I want to build upon the ocean theme I talked about yesterday. Specifically, I want to talk about when the waves of depression aren’t rogue and unexpected but instead build as part of a storm.

As I mentioned yesterday, I am just coming out of a depressive episode. And while some depressive episodes are like rogue waves, appearing out of nowhere, others are like storms. I feel them building. I will feel more tired the day before, more distracted. I will feel, literally feel myself becoming detached and disinterested from the things that I care about.
And the winds of time blow and the clouds darken the sky as rain lashes the portholes. When the storm is really bad, life crashes over my bow like waves that are too big to be allowed and I feel swamped and overwhelmed by life as I retreat to the lifeboat of my bed, unable to summon the energy to steer myself out of the darkness.
And the first time these storms came, they blotted out the light so completely that I thought the sun would never come again. But now I know the sun is waiting, just behind the storm clouds. And it will reappear when the storm passes. And the storm always passes.

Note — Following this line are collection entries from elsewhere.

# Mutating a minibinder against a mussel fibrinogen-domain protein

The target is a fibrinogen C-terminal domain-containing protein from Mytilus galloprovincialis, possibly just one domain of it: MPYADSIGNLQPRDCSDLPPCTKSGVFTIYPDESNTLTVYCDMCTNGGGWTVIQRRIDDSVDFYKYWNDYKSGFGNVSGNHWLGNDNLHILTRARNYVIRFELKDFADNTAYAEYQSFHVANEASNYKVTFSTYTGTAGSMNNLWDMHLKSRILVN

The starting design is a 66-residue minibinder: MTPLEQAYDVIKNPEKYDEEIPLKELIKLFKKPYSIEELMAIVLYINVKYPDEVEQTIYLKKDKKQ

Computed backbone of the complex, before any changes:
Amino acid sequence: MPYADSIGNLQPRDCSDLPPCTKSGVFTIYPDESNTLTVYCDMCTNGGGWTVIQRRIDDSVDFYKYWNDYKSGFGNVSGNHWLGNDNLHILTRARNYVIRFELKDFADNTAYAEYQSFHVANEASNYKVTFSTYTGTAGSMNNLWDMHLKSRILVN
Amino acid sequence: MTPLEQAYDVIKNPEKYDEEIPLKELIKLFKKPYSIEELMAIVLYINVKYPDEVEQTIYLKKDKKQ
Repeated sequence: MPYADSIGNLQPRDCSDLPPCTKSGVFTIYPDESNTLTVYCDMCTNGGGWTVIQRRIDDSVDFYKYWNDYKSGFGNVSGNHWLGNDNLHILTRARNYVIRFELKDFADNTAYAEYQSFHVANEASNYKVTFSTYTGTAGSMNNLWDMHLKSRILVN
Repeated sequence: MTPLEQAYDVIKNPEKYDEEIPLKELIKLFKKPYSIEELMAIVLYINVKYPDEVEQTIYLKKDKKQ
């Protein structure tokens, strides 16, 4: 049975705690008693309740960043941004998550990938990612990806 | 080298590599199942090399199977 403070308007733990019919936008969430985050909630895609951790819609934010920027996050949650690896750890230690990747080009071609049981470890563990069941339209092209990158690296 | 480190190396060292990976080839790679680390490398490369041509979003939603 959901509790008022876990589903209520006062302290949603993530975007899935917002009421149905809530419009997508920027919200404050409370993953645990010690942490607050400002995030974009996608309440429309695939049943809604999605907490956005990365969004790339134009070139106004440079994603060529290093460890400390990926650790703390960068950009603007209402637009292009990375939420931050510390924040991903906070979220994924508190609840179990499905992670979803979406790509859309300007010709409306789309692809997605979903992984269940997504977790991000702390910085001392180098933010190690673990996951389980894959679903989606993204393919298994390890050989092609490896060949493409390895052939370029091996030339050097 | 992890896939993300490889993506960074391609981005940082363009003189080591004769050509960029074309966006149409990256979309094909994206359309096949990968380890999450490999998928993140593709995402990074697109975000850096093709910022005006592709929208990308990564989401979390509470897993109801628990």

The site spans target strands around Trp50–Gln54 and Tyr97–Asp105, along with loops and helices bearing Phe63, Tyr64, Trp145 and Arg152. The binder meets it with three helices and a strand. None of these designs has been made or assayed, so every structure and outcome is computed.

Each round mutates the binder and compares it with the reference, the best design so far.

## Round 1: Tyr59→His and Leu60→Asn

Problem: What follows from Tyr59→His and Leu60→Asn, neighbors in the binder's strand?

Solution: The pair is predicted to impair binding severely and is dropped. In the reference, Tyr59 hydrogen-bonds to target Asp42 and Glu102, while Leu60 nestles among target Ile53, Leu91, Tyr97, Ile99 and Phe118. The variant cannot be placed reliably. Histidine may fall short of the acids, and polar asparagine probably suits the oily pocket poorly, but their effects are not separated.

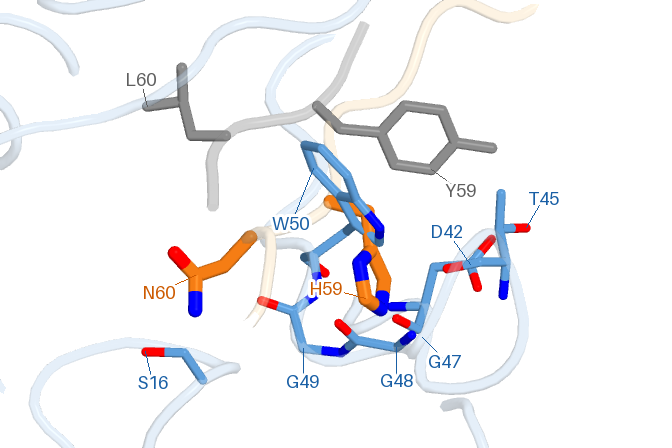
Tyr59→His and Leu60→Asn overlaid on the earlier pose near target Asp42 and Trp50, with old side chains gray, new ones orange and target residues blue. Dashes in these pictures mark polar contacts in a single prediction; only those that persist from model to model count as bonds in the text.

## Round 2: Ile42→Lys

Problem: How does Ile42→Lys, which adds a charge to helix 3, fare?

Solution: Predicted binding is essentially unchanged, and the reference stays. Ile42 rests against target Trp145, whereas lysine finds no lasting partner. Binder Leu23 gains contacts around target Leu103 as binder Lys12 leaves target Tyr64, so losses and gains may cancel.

Now, thanks to therapy and the love and support of the people in my life I even am able to take a few steps to help calm the storm, even if it is only an ever so slight calming of the tempest. I can surround myself with Netflix, or with music that helps me. I can push away the music I know will hurt me more, no matter how much I might want to hear it. Sometimes, some songs are like a drowning man that will merely pull you down with them.
And like I said, the sun always comes out. I write this as a reminder to myself, something I can look back to when the storms return, but also as a reminder to all of you who might be struggling right now, especially as the clouds of COVID continue to cover all of us, exacerbating the normal storms we might experience. So wherever you are, just keep sailing. The sun is waiting for you.